Editorial

Don't Be Tempted, Gantz

Benny Gantz attends a Kahol Lavan meeting in Jerusalem, October 3, 2019.
EMMANUEL DUNAND / AFP

Benny Gantz’s meeting on Wednesday with Chief of General Staff Aviv Kochavi was in order to receive “an update on recent regional developments directly from the chief of staff,” according to the Kahol Lavan head’s associates. And there certainly have been developments, like the Iranian attack on an Saudi Arabian oil installation that got no American response, or the American withdrawal from northern Syria that paved the way for the Turkish attack on the Kurds. Tehran also has accused Israel of involvement in the attack on an Iranian oil tanker; all this has taken place against the background of a quick visit by Secretary of State Mike Pompeo to Israel.

Gantz certainly gives Israeli security the highest priority and his initiation of a meeting with Kochavi to get a firsthand situational assessment is understandable. Nevertheless, one must remember that parallel to the complex geopolitical situation, there’s also a prime minister who is in a tangle both legally and in terms of his flagging efforts to form a government. Moreover, we’re talking about a prime minister who doesn’t hesitate to link his own personal-political situation to the state’s diplomatic-security situation.

Gantz should consult with Naftali Bennett and Ayelet Shaked and learn a lesson in political cynicism, which they experienced in November 2018, when Benjamin Netanyahu tried to prevent the breakup of his coalition by sowing a security panic, accompanied by his usual frightening rhetoric about how, “we find ourselves in one of the most complex security situations ever, and you don’t go to elections at such a time.” In response to the intimidation campaign, Bennett and Shaked, then leaders of Habayit Hayehudi, withdrew their threat and subsequently paid a heavy political price.

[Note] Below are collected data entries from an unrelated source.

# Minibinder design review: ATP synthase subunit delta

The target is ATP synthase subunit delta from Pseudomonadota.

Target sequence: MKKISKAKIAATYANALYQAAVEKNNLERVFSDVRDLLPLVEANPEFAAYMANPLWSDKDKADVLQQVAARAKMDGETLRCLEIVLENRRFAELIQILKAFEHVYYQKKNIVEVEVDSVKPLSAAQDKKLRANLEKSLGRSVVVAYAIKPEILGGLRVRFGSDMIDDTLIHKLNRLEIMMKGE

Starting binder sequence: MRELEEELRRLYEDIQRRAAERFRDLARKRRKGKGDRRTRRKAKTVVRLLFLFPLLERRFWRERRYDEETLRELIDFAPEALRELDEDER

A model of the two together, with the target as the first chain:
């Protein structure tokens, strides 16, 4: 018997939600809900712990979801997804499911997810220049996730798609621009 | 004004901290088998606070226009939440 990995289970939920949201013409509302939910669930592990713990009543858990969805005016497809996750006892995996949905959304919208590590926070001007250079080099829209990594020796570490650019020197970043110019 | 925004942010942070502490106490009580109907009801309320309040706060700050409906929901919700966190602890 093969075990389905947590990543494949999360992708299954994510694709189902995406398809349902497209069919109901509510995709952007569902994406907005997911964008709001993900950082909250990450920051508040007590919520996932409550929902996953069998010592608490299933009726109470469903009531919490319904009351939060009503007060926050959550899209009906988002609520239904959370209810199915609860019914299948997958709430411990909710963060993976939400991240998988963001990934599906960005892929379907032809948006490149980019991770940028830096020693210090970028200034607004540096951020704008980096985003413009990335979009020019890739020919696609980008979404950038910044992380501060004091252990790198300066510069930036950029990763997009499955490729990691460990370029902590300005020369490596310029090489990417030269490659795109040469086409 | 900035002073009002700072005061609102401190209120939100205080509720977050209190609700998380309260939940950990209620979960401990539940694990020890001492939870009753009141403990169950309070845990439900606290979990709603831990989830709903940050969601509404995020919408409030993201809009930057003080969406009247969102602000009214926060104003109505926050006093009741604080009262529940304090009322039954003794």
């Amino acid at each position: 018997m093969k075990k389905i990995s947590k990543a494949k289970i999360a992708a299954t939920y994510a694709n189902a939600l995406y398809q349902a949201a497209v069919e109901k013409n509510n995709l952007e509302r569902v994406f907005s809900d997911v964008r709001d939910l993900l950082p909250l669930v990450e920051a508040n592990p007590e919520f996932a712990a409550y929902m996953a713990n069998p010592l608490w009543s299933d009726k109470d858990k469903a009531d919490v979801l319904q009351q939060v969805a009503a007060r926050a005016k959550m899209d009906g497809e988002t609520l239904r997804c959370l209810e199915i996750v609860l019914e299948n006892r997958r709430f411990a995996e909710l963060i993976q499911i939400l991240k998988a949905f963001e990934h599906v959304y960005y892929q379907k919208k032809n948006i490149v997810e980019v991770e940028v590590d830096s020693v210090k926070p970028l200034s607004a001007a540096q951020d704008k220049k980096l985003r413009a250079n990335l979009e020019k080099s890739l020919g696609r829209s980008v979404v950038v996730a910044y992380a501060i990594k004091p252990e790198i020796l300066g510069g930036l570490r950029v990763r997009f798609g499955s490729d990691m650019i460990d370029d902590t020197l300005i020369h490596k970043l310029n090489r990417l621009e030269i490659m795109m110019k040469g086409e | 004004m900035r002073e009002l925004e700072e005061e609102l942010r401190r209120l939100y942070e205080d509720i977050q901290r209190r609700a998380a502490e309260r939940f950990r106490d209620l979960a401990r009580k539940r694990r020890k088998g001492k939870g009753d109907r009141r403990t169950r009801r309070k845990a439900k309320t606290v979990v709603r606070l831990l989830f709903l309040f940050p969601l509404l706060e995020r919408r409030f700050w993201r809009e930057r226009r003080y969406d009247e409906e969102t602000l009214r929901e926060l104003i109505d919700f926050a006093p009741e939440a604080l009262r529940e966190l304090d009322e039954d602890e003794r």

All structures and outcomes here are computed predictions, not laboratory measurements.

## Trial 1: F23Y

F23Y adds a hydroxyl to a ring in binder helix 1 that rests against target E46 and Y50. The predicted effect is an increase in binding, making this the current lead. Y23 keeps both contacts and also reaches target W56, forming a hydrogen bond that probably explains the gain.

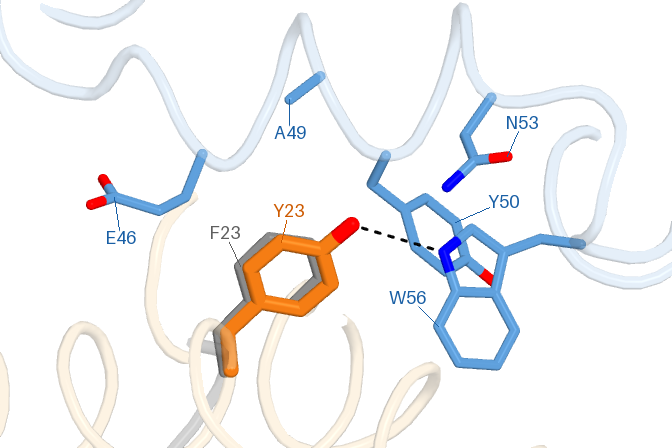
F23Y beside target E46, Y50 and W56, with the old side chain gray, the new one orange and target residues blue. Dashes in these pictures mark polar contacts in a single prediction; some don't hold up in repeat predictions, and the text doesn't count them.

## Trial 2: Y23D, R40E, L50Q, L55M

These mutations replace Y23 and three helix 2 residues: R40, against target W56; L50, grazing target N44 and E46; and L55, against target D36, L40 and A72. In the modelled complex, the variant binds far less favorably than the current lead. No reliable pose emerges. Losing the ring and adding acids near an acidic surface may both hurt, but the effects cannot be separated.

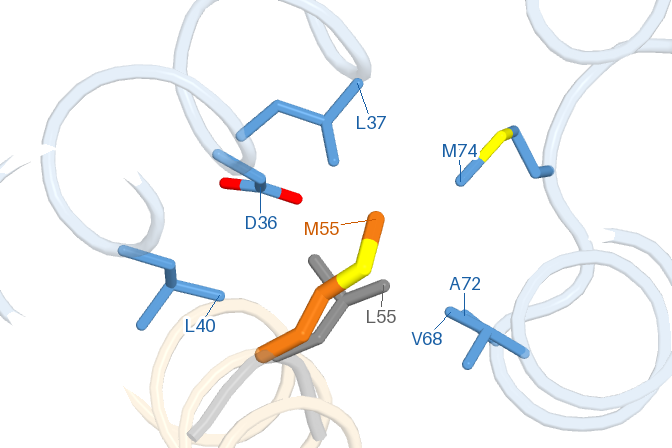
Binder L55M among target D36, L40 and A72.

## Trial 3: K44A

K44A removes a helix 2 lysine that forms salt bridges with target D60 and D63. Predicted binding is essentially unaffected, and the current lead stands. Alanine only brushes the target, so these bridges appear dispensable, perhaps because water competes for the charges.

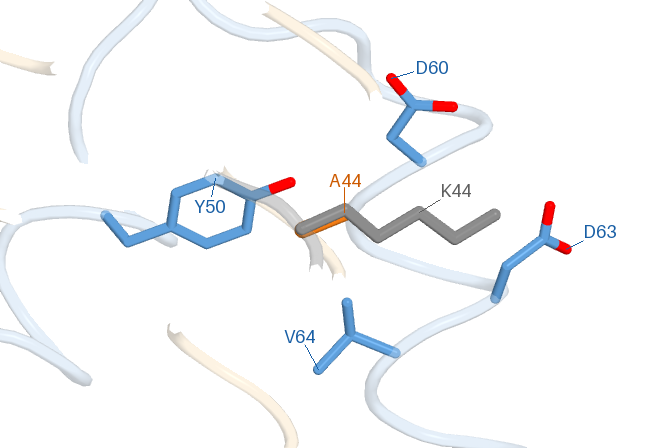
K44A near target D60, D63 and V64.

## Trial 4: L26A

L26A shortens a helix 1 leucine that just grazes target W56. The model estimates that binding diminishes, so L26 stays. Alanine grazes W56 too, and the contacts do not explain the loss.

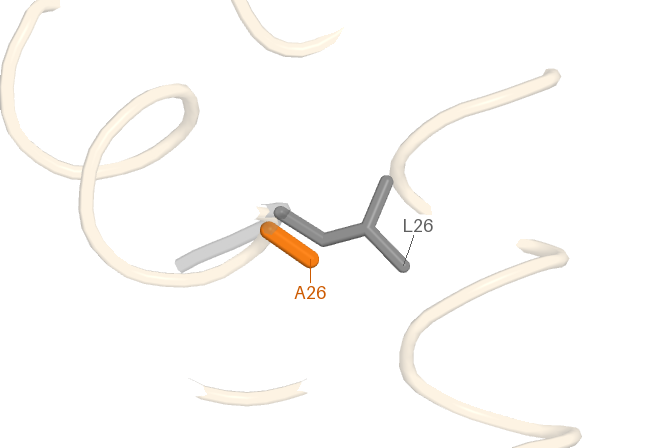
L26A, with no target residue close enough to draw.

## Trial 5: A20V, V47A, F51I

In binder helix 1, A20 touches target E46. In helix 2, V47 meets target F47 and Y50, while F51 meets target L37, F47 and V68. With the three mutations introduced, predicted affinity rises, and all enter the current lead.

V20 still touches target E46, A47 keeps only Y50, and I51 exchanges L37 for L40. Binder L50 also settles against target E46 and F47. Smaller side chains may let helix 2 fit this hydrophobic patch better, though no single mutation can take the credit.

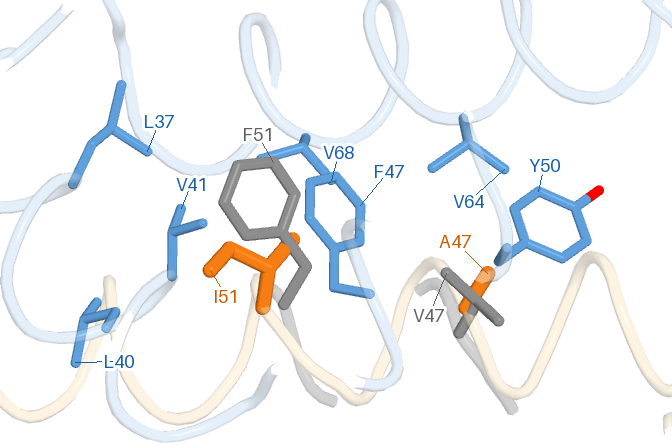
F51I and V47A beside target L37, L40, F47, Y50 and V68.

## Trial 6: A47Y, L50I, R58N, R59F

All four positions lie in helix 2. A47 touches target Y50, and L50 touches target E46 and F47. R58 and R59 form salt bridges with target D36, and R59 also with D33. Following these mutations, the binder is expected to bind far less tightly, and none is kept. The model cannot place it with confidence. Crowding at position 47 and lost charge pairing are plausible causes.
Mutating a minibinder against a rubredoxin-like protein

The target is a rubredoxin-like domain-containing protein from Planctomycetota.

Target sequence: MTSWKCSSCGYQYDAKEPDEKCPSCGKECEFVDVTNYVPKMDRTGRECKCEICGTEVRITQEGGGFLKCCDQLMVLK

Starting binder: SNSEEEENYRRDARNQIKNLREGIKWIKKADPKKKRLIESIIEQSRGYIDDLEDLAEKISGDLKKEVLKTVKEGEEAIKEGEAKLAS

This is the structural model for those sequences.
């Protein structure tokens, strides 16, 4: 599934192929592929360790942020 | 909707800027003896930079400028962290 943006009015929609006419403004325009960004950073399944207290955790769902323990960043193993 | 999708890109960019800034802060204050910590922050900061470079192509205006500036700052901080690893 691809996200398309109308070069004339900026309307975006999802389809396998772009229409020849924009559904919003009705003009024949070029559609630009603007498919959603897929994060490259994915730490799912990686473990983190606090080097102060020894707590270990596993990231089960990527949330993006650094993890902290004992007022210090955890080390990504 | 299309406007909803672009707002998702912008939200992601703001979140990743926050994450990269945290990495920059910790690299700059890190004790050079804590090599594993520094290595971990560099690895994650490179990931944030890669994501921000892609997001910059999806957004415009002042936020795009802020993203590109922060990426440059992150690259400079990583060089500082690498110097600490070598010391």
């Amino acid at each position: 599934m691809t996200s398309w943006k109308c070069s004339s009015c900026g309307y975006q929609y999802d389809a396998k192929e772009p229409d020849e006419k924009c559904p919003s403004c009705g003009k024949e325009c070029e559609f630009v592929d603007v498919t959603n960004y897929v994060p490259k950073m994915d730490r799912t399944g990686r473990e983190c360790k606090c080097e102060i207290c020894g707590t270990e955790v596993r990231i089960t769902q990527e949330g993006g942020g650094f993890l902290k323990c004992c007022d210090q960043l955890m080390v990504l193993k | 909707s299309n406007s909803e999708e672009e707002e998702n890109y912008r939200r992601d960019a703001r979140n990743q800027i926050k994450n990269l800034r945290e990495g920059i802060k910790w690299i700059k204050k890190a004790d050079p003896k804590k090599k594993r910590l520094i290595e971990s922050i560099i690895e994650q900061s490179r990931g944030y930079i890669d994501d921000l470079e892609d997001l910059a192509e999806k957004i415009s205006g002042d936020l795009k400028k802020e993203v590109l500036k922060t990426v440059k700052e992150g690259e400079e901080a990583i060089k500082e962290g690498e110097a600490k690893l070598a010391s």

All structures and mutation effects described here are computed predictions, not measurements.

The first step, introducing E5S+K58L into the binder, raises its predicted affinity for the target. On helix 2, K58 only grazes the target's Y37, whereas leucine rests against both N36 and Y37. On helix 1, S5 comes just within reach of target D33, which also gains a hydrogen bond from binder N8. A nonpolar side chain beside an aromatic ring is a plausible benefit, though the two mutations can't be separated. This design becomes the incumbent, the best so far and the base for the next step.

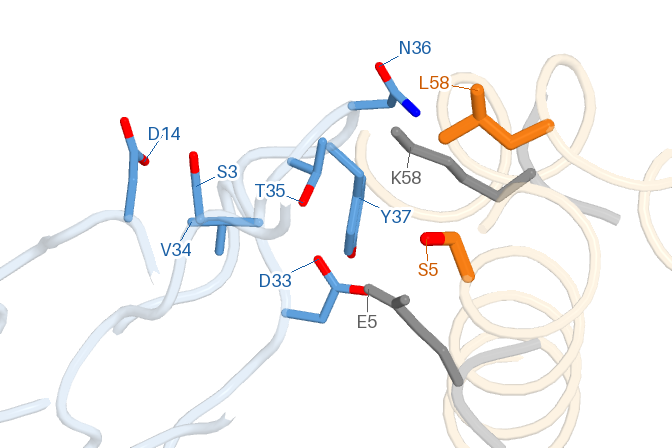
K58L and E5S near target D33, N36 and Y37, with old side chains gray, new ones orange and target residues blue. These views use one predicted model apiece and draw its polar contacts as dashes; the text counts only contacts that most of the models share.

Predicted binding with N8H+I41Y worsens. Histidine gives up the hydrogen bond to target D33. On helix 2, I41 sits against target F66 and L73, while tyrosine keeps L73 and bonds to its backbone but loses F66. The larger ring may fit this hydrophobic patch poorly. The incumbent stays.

The Iranian issue is indeed dramatic and worthy of serious and comprehensive handling. Any attempt to mix it with domestic politics is dangerous and could prove tragic. Therefore, even if Gantz is persuaded that Israel is facing a significant security challenge, it doesn’t mean he has to join a coalition with Netanyahu and thusly rescue him from political distress. Kahol Lavan can support any military operation or diplomatic decision that benefits Israel at any time without being a part of a Netanyahu government. Gantz ought to devote most of his efforts toward forming an alternative coalition so he can be ready to do so the moment the president hands the mandate over to him.

The above article is Haaretz’s lead editorial, as published in the Hebrew and English newspapers in Israel.